Only a number is wanted here: the count of lines in the entries below that contain the word "Variant".

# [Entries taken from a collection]
########################################

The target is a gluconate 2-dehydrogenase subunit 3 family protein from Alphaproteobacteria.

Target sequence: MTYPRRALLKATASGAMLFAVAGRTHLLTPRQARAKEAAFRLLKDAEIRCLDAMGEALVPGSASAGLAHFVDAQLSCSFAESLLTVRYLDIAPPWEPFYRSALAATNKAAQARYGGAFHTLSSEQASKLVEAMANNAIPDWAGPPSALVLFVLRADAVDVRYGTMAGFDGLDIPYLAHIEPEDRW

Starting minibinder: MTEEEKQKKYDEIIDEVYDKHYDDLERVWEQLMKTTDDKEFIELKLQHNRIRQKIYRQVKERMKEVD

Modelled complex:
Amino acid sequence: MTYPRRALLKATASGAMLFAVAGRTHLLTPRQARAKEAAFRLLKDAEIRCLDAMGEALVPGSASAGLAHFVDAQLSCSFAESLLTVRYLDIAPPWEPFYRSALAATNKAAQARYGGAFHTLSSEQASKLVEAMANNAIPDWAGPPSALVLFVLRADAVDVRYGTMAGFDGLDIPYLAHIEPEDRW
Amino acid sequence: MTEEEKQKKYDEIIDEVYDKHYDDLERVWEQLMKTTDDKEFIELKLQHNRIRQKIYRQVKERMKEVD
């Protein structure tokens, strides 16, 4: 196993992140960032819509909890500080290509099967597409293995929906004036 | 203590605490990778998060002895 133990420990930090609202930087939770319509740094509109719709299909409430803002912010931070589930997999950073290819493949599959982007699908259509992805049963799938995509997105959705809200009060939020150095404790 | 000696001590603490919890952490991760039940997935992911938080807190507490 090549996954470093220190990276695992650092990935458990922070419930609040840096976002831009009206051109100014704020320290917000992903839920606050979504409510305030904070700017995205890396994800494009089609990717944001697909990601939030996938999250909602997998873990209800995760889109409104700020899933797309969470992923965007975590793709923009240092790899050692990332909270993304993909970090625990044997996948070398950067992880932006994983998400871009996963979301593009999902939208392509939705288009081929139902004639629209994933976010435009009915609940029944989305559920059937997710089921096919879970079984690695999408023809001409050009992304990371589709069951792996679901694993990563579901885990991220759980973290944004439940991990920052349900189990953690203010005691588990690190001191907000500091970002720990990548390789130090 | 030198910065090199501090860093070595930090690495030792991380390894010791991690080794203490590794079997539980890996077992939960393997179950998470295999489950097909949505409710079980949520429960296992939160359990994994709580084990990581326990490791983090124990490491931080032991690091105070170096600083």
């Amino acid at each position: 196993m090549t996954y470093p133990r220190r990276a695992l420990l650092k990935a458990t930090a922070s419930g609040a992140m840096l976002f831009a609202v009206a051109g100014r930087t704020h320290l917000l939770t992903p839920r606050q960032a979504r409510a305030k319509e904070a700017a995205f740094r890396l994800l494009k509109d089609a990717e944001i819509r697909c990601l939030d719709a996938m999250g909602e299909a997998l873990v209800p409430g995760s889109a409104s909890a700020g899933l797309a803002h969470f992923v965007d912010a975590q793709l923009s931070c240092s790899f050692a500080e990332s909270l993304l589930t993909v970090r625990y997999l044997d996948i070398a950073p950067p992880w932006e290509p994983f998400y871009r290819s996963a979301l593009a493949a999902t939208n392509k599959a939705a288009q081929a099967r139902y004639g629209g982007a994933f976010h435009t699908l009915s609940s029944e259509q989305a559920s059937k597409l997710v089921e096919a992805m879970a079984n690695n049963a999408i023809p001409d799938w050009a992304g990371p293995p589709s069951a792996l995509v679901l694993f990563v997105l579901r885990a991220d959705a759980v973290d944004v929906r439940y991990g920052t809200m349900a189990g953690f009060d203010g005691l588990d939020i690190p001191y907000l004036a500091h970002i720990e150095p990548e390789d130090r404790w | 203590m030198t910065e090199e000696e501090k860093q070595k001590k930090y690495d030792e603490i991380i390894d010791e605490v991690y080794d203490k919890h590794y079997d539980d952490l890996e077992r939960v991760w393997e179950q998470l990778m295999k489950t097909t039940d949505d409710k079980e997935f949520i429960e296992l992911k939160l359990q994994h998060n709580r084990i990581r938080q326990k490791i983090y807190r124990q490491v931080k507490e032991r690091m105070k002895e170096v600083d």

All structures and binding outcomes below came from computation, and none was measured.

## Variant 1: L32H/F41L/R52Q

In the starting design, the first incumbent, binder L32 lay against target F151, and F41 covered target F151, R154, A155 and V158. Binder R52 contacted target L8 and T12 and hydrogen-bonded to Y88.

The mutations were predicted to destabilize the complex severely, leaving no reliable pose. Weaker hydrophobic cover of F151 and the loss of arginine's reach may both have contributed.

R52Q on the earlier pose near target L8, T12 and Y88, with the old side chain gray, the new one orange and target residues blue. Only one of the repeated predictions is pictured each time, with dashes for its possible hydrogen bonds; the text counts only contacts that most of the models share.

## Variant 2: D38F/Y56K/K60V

########################################

# [Response]
2